Pituitary Unit, Department of Endocrinology, Fondazione A Gemelli, IRCCS, Università Cattolica del Sacro Cuore, Rome, Italy.
Department of Molecular Medicine, Università Federico II, Naple, Italy.
Trends Endocrinol Metab. 2019 Sep;30(9):590-602. doi: 10.1016/j.tem.2019.06.004. Epub 2019 Jul 22.

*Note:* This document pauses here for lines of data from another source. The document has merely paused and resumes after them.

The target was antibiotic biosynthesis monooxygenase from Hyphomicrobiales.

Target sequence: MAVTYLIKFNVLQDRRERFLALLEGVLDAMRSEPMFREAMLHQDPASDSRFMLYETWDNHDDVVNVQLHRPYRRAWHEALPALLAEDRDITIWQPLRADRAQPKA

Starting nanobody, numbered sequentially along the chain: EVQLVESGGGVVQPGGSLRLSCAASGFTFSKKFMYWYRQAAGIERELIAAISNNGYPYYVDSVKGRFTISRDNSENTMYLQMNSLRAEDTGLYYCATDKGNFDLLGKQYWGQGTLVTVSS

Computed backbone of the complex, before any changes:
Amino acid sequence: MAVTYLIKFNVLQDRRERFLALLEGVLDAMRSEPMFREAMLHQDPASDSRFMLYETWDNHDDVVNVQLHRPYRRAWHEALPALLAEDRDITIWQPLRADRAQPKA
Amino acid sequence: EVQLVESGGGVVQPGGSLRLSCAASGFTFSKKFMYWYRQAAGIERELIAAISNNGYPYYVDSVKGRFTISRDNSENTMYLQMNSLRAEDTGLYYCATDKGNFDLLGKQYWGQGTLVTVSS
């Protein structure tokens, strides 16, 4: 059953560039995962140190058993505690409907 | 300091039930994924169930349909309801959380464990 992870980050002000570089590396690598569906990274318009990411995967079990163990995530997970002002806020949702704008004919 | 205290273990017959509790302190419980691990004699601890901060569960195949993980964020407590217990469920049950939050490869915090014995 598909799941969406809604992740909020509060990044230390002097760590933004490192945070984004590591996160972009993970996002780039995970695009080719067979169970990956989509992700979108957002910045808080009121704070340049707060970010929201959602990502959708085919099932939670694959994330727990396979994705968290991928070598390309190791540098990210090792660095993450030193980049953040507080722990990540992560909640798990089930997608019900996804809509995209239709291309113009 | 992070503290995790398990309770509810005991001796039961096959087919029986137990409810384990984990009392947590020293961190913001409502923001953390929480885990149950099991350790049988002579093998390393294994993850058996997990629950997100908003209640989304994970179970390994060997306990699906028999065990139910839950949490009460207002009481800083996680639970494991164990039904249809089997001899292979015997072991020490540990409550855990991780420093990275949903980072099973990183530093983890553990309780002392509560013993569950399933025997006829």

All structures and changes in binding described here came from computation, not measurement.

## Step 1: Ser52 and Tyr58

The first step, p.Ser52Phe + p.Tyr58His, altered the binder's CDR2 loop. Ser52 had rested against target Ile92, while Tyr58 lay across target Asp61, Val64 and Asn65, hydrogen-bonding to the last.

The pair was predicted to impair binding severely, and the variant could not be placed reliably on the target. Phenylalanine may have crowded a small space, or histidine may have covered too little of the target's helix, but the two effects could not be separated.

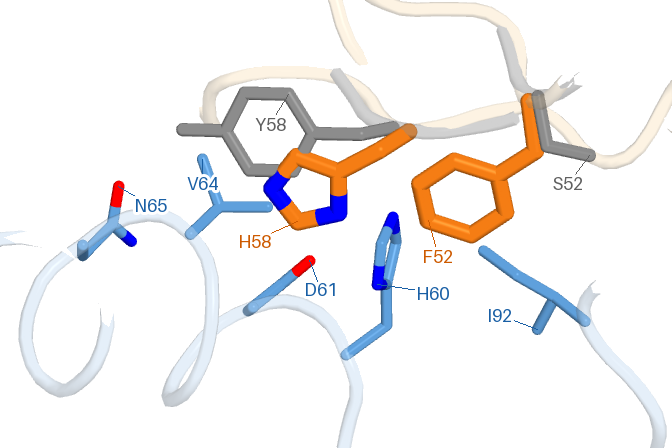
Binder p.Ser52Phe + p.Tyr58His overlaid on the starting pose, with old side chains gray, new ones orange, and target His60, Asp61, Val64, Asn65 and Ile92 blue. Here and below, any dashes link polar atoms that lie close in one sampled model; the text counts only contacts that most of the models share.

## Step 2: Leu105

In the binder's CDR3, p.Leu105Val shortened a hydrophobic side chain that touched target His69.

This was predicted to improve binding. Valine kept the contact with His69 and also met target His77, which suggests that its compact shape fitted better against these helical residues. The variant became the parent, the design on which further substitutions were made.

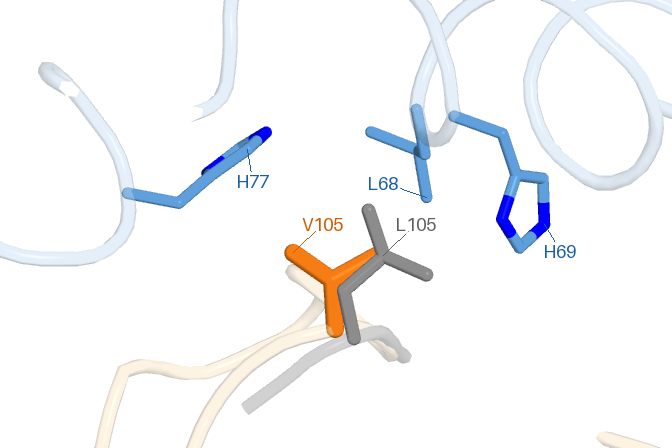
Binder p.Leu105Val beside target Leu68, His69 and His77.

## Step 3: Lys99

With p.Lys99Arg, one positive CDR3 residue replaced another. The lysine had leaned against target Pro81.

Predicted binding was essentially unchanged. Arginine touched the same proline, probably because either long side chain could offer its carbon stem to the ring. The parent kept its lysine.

Hypophysitis is a rare and potentially life-threatening disease, characterized by an elevated risk of complications, such as occurrence of acute central hypoadrenalism, persistent hypopituitarism, or extension of the inflammatory process to the neighboring neurological structures. In recent years, a large number of patients have been described as being affected by hypophysitis, due to the increased administration of immuno-chemotherapies. At the present time, the heterogeneous nature of hypophysitis diagnostic criteria and of the treatment protocols makes the management of affected patients difficult. We review the current data and evidence on primary and secondary hypophysitis, in order to suggest a diagnostic and therapeutic protocol that should be focused on a multidisciplinary approach, for reaching a prompt diagnosis and an appropriate and safe treatment.
垂体炎是一种罕见且潜在危及生命的疾病,其特征是并发症风险增加,如急性中枢性肾上腺功能减退症、持续性垂体功能减退症或炎症过程向邻近的神经结构扩展。近年来,由于免疫化学疗法的广泛应用,大量患者被描述为患有垂体炎。目前,垂体炎诊断标准和治疗方案的异质性使得受影响患者的管理变得困难。我们回顾了原发性和继发性垂体炎的现有数据和证据,以提出一个诊断和治疗方案,该方案应侧重于多学科方法,以便快速诊断和进行适当且安全的治疗。